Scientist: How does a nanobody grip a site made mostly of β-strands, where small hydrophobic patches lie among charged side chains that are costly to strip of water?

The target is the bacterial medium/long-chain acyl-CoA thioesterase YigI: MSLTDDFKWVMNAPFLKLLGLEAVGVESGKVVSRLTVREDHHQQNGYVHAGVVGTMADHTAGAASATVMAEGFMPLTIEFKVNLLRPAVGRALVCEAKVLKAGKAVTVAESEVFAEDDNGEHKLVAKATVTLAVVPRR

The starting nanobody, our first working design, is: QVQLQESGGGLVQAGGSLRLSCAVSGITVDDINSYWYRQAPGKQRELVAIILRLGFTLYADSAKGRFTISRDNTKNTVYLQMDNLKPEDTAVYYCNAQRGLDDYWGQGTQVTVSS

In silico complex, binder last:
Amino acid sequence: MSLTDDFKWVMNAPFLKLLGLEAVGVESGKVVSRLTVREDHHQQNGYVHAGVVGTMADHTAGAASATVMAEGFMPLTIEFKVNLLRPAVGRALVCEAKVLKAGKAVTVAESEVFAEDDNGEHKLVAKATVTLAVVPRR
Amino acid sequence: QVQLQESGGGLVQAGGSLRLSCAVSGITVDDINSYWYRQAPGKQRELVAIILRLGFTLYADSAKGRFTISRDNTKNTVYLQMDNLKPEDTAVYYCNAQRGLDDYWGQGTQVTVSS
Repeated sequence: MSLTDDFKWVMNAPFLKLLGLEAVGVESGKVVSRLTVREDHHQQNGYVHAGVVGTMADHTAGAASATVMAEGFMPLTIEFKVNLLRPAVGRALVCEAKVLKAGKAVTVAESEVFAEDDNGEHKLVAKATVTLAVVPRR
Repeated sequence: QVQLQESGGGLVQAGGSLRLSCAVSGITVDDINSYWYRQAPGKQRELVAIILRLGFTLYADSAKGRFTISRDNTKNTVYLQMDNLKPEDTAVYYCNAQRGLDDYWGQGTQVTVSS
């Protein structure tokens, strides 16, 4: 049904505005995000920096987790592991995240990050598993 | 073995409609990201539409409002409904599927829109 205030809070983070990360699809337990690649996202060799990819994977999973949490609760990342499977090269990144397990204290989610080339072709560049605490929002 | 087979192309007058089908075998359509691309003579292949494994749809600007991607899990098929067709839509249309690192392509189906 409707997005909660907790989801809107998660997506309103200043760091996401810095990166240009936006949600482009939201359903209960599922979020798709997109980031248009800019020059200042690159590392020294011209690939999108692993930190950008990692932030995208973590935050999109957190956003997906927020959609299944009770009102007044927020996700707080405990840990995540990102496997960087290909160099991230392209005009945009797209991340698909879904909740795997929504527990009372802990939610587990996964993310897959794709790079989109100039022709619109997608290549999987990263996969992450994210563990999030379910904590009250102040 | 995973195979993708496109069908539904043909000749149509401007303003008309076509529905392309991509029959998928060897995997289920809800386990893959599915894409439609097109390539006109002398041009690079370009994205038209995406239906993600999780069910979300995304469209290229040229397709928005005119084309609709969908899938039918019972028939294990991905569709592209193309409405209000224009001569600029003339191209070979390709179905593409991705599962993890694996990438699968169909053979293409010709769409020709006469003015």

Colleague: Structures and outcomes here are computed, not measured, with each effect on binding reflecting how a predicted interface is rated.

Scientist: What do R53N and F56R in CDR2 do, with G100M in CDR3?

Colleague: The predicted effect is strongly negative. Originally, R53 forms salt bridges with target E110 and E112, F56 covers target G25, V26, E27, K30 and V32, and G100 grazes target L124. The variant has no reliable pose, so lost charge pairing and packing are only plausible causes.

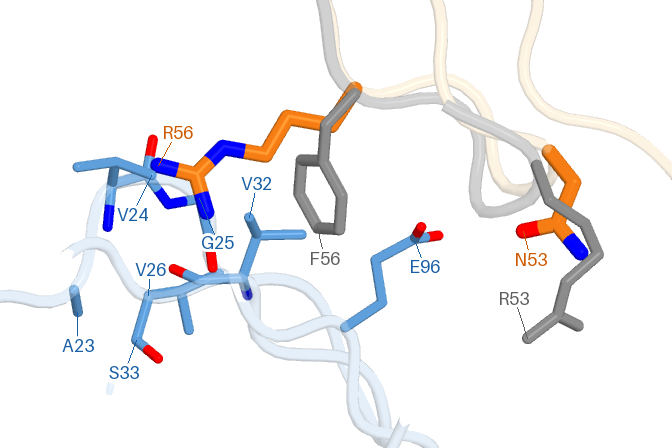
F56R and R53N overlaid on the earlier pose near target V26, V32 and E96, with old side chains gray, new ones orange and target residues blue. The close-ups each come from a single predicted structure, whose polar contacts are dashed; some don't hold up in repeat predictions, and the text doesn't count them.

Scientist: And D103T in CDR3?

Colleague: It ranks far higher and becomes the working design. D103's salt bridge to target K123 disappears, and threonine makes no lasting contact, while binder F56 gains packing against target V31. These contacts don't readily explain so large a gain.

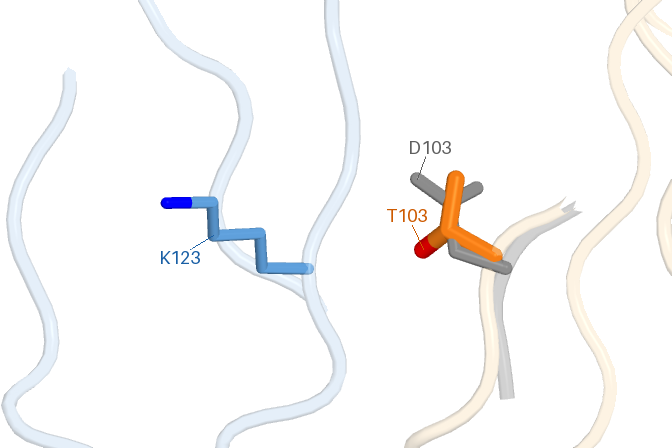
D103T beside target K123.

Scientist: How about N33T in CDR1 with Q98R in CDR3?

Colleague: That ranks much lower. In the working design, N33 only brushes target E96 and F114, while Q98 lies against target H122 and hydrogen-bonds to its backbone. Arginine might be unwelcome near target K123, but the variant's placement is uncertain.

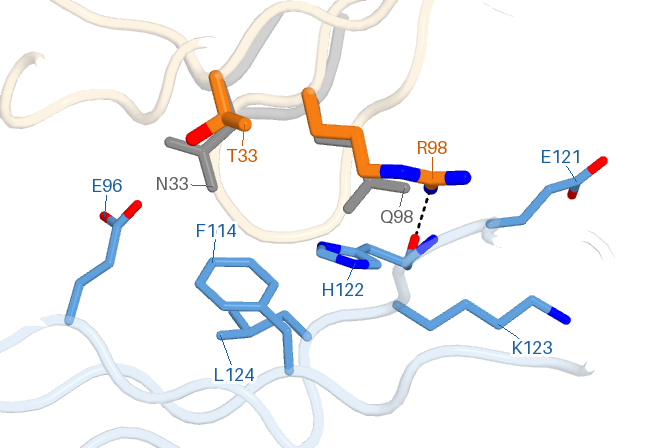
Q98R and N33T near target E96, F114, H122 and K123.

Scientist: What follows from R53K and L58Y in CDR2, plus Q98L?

- _PROBLEM TO WORK ON_: In the preceding records, how many lines include the word "What"? Reply with the number only.

- _THE ANSWER_: 2